Our preliminary data indicated that: 1). Loss of NP ExoN activity resulted in aberrant genomic RNA production
and a drastic reduction in LASV RNA level in IFN-deficient cells; and 2). Loss of NP ExoN activity increased
LASV sensitivity to mutagenic nucleoside analogue treatment. We propose that LASV NP ExoN promotes proper
viral RNA synthesis, controls aberrant viral genomic RNA formation and/or ensures the fidelity of viral RNA
replication.
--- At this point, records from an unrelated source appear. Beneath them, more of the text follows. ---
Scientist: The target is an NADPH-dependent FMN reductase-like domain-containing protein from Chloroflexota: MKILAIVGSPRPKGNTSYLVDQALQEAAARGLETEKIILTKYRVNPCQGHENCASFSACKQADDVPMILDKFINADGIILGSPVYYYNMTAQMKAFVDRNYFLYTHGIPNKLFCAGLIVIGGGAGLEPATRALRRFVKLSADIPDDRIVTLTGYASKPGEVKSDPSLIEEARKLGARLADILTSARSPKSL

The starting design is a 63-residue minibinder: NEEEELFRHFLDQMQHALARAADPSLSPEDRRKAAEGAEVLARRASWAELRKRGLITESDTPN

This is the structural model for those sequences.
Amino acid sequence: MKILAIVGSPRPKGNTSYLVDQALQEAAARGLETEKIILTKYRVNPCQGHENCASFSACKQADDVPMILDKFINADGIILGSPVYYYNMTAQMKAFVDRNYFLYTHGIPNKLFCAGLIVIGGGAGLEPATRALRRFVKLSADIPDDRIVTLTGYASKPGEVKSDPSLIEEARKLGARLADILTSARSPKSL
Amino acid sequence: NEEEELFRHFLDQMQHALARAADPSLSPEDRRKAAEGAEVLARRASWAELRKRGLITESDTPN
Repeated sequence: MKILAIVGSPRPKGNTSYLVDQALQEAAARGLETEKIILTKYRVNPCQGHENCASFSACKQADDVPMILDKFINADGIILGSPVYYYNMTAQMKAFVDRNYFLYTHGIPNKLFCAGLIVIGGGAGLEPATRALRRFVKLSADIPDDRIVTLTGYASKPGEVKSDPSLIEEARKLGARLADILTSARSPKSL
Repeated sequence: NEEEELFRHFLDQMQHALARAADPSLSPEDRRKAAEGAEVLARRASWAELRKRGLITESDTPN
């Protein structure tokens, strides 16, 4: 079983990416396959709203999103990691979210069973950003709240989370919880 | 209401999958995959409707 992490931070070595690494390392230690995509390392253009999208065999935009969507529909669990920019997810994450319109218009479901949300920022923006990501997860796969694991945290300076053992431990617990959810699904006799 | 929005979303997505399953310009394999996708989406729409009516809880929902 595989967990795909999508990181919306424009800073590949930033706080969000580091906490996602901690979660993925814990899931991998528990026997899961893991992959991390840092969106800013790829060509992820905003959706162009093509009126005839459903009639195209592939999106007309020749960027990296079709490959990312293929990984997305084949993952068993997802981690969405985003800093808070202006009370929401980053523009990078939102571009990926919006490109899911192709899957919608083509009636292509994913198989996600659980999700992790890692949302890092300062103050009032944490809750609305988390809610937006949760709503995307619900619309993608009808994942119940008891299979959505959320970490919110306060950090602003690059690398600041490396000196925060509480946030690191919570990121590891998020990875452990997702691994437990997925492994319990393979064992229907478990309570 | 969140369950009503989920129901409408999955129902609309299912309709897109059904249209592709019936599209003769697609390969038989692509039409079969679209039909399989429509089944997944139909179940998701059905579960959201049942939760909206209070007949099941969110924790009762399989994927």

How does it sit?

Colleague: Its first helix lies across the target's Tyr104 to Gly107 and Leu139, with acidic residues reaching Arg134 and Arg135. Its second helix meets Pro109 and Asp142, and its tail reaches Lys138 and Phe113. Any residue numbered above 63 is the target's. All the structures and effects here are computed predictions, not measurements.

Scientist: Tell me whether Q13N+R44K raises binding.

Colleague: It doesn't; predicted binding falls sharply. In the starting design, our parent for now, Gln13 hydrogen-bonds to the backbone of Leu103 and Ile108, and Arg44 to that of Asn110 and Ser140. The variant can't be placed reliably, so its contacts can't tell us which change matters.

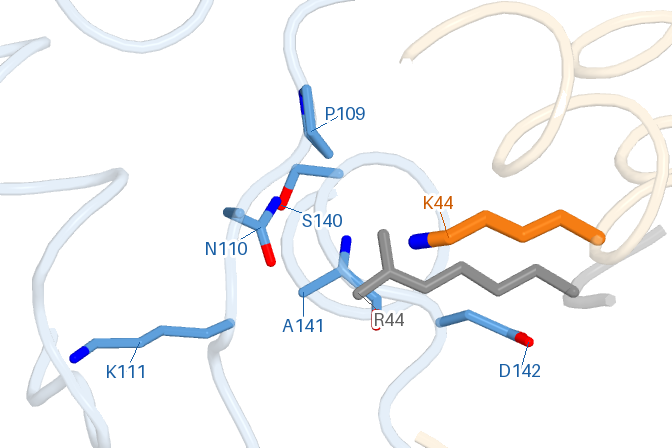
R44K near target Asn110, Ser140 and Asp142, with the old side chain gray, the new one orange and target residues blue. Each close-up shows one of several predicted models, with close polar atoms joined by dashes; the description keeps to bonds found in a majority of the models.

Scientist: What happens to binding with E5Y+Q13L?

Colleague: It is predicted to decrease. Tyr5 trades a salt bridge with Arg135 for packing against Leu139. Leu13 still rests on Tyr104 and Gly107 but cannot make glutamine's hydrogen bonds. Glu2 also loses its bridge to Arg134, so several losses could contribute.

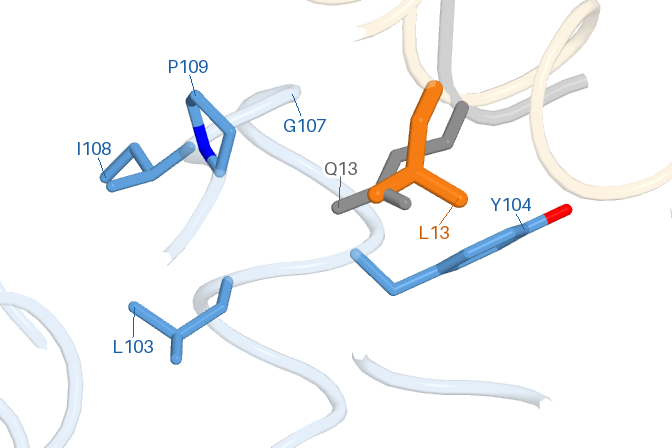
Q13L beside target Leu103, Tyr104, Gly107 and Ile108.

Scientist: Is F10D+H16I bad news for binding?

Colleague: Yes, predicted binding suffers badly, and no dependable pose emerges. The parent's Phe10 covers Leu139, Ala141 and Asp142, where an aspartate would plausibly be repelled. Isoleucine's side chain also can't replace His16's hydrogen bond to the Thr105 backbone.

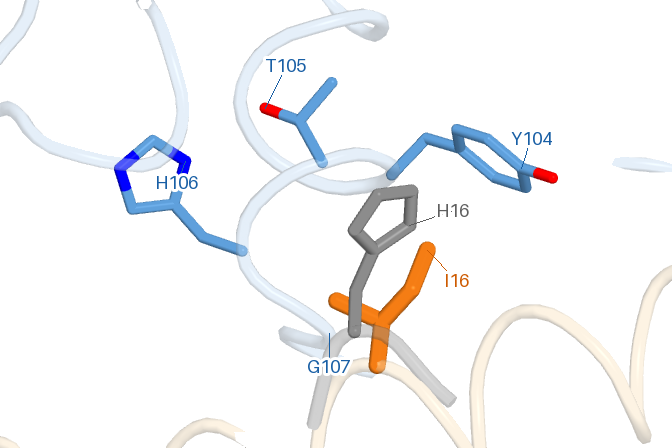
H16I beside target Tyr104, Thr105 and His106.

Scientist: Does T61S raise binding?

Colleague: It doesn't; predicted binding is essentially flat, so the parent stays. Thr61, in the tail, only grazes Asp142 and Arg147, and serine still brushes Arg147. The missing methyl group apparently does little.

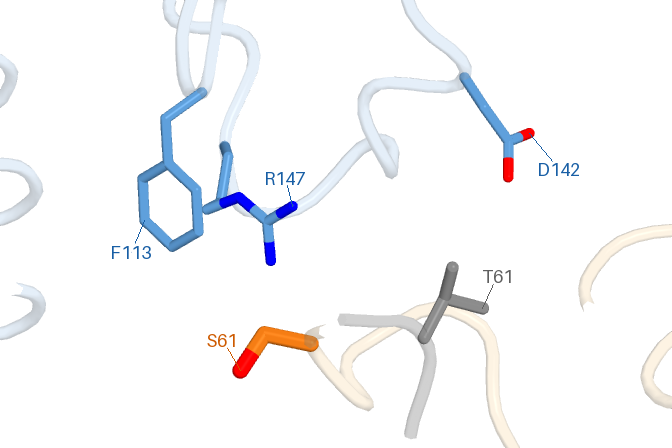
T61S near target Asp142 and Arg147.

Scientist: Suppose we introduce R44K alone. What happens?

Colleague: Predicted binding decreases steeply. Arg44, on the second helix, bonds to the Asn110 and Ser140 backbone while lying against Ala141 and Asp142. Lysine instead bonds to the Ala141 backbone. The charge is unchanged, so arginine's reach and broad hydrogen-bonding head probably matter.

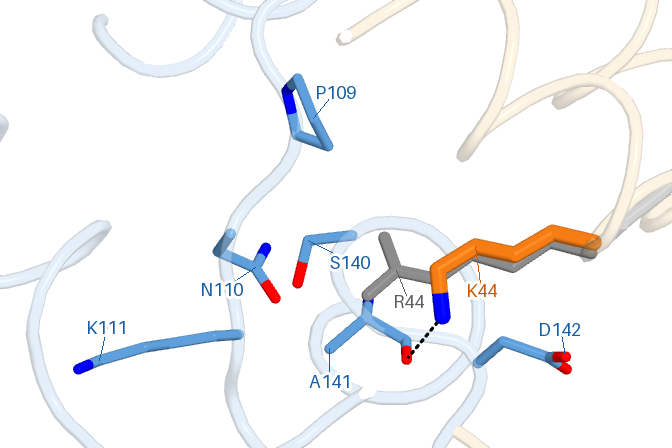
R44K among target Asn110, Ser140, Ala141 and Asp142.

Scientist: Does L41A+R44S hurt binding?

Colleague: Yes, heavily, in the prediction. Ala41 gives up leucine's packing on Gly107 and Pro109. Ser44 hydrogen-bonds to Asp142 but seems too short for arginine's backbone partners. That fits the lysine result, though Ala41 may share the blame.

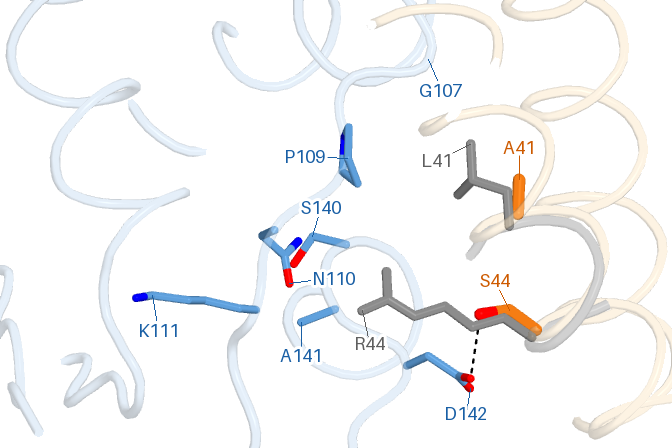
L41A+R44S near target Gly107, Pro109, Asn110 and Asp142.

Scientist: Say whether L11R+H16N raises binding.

To define the impact of NP ExoN on the integrity and functionality of viral genomic RNA, we will
explore to utilize an innovative long-read sequencing technology to systematically investigate the sequence and
abundancy of genomic RNAs at single molecule level. Arenavirus has been known to form defective interfering
particles, which regulates virus infection in vivo and in vitro. The molecular basis for DI genome remains elusive
due to technical obstacle. The long-read sequencing technology may enable us to identify DI candidates and the
potential role of NP ExoN in regulating DI formation. We will also investigate whether arenavirus NP ExoN has
proofreading activity that ensures the fidelity of viral RNA replication.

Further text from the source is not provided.